Distributed Cooperative Synchronization and Tracking for Heterogeneous Platoons With Mixed-Order Nonlinear Vehicle Dynamics

This paper studies the synchronization and tracking issue for the connected and automated vehicle (CAV) platoon with mixed-order nonlinear vehicle dynamics. Previous researches have demonstrated that vehicle platoons can improve traffic efficiency and minimize the incidence of traffic collisions. However, vehicles within the same platoon may have different-order dynamics in practical scenarios. The heterogeneity issue of a vehicle platoon caused by the different-order dynamics is difficult to address by existing platoon control methods. Therefore, the platoon synchronization and tracking control problem for the heterogeneous CAV platoon which consists of mixed-order vehicles with a hybrid of second- and third-order dynamics is formulated in this paper.
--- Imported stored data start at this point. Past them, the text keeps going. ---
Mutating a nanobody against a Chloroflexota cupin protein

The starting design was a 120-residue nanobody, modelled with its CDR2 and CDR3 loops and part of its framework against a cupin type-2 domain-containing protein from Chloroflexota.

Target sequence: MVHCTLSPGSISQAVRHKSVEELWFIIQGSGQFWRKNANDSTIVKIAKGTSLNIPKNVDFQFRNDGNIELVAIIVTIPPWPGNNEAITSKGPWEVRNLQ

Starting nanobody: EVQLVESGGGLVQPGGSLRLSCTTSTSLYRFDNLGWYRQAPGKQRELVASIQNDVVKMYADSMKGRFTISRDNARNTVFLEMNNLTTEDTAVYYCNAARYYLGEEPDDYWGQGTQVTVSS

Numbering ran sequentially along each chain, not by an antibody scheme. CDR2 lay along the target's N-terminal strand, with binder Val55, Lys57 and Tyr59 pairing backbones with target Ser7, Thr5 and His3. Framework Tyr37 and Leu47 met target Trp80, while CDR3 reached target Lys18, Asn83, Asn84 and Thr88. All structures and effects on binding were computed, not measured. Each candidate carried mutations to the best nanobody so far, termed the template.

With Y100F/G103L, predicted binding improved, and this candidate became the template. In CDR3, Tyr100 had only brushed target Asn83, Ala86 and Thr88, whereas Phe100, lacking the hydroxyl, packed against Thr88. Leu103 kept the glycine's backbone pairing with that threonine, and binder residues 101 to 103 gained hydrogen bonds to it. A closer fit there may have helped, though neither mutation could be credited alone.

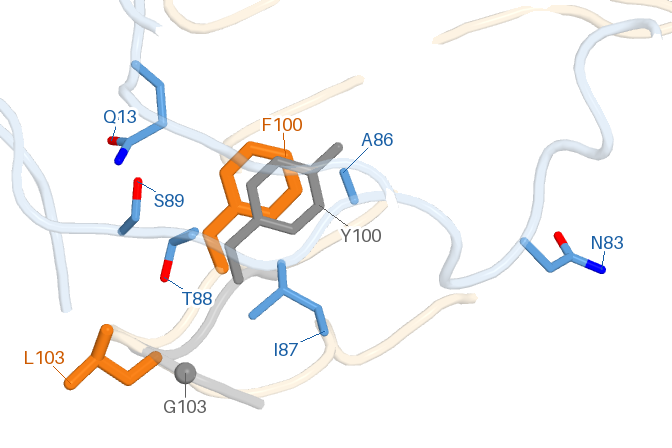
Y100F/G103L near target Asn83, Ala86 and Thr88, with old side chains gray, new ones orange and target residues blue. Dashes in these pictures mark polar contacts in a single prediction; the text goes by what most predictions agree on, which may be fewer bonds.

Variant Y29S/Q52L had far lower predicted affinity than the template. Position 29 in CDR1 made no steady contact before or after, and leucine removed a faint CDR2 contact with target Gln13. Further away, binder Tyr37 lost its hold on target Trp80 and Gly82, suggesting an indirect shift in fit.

The proposed novel distributed sliding mode (DSM) control protocols for vehicles with second- and third-order dynamics aim to guarantee the convergence of vehicle state errors and the stability of the heterogeneous platoon. The distributed neural network-based adaptive estimation technique are developed in this paper to approximate the unknown uncertainties and compensate for the model nonlinearities of the platoon system. The uniform ultimate boundedness of errors and string stability are substantiated through the Lyapunov theory and infinity-norm technique. The efficacy of the developed platoon control strategies can be verified by the numerical examples.